Helena Bonham Carter’s performance as Elizabeth, Duchess of York and later Queen Elizabeth, is also worth noting. Her previous work have required her to take on characters who are, for the most part, unusual. Nutty, even. Seeing Bonham Carter as the spouse of King George VI is a royal breath of fresh air. Her performance paints a gentle picture of a Queen who is anything but a submissive mute. With far less make-up and distinguishing features, she provides an interesting contrast to a Death Eater or a scarlet-haired queen with an oversized head.
I teared up thrice in the film. The first is when Prince Albert discusses his traumatising childhood with Logue. The second instance is when the daughters of the reluctant King-to-be greet their father with an awkward curtsy instead of the usual embrace which aligns so beautifully with the bedtime story of earlier in the film. The third occurred when the King-to-be cries in the middle of a pile of state papers and other royal documents. However, it is the pivotal conversation between Prince Albert and Lionel that made me clasp my hand over my mouth. In particular, my left hand.
I am no stranger to sinistrophobia, seeing as I live in a country where there are regions that place heavy religious and cultural bearings on handedness. Within my family, my left-handedness was thankfully fostered instead of forcibly changed. I have embraced convenience in manual drafting classes in university, and a great sense of vigilance in social situations. As per custom, I communicate and carry daily transactions with my right hand, because I have been raised that way. I also have right-handed dexterity of some activities like using a computer mouse, knitting, and operating my mobile phone, thus having no qualms with any of them. But, I still do a majority of things with my left hand.

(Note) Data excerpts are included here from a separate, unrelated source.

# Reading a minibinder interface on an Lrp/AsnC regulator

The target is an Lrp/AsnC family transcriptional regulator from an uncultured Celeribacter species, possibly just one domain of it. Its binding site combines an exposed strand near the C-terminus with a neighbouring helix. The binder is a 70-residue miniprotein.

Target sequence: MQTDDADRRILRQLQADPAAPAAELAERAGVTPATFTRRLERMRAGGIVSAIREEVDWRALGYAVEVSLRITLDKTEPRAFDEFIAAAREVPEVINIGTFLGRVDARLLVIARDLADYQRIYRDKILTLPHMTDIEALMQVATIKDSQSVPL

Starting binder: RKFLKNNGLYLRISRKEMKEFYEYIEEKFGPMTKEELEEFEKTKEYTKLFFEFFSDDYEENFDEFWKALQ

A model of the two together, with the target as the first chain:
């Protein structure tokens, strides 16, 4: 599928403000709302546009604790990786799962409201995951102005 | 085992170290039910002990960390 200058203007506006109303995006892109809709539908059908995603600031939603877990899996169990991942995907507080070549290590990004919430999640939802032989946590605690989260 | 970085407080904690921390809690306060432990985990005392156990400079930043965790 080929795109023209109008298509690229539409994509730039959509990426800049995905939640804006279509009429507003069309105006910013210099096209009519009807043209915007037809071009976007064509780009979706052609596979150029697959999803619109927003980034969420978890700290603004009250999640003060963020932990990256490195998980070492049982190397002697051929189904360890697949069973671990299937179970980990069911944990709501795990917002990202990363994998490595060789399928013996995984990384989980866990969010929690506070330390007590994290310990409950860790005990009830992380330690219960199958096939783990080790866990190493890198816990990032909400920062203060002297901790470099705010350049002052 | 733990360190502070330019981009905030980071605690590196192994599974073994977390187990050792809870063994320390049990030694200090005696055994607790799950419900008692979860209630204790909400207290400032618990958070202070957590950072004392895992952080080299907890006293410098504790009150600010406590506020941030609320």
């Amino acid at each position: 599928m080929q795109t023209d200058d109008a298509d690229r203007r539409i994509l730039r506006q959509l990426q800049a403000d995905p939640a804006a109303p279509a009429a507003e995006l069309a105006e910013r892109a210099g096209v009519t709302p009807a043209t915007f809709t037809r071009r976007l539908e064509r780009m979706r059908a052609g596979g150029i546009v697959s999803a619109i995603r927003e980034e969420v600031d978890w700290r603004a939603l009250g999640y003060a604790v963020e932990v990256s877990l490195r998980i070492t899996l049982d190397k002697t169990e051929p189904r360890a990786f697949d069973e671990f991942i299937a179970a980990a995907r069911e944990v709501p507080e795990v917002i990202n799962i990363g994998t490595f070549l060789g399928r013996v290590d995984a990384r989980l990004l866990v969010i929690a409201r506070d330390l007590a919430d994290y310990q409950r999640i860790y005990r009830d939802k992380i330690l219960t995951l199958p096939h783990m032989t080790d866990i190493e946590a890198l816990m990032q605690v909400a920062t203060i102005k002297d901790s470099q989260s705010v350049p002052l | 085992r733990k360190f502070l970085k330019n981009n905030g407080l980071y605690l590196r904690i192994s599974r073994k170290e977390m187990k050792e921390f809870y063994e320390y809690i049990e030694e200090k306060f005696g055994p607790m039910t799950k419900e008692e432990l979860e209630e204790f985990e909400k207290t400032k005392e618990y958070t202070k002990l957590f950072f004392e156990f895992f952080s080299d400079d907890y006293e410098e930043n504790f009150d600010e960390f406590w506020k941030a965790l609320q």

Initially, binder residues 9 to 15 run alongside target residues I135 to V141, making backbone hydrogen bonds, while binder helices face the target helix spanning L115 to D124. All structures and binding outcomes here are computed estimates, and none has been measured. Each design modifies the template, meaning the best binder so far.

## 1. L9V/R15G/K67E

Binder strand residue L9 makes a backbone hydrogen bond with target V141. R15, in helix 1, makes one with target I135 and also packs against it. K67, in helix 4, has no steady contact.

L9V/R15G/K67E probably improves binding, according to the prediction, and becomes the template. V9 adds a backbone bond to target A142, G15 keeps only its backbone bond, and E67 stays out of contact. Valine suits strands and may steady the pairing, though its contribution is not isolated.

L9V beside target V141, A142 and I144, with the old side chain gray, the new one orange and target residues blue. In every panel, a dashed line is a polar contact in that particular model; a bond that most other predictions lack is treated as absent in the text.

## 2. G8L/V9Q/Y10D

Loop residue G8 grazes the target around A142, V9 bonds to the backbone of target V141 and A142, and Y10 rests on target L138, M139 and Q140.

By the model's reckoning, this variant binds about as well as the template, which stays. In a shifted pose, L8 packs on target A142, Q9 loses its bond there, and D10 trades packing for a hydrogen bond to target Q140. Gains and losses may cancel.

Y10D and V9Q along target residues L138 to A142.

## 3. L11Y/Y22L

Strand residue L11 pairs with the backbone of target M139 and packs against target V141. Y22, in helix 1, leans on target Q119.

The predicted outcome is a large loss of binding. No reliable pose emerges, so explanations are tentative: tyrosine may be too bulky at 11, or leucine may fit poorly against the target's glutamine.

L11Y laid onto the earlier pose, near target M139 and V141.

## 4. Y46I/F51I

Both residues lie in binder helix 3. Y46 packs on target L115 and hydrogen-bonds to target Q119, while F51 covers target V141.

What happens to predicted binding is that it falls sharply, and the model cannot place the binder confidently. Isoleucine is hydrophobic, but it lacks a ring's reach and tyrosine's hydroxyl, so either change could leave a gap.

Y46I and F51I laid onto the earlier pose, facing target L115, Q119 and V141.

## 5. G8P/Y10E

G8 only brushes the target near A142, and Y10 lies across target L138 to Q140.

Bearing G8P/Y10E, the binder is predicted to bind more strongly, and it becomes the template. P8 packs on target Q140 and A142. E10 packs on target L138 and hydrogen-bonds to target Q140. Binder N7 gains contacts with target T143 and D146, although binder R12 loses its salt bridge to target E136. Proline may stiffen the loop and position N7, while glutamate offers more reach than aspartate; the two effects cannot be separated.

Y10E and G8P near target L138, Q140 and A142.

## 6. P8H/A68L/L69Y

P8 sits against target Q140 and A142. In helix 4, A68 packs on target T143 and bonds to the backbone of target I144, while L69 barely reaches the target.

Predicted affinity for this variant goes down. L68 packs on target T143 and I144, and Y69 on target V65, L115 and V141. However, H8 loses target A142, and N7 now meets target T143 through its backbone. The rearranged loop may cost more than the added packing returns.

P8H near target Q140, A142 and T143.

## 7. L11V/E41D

Lest the micro-managing type get trigger-happy over what is written in the last couple paragraphs, allow me to note that I place no blame on any of the characters in those encounters. I also know that not every unnaturally right-handed individual is not condemned to living with dyslexia or a stammer. But that particular scene in “The King’s Speech” left me ruminating long after the ending credits rolled. When the right time comes, I will compose a more articulate post on the topic.
“The King’s Speech” is stellar. It is a work of art and embodies the characteristics of what makes a good film. All of the nominations it has received is well-warranted, and I believe that if they fall short on any of them, it would be an undeserved fate.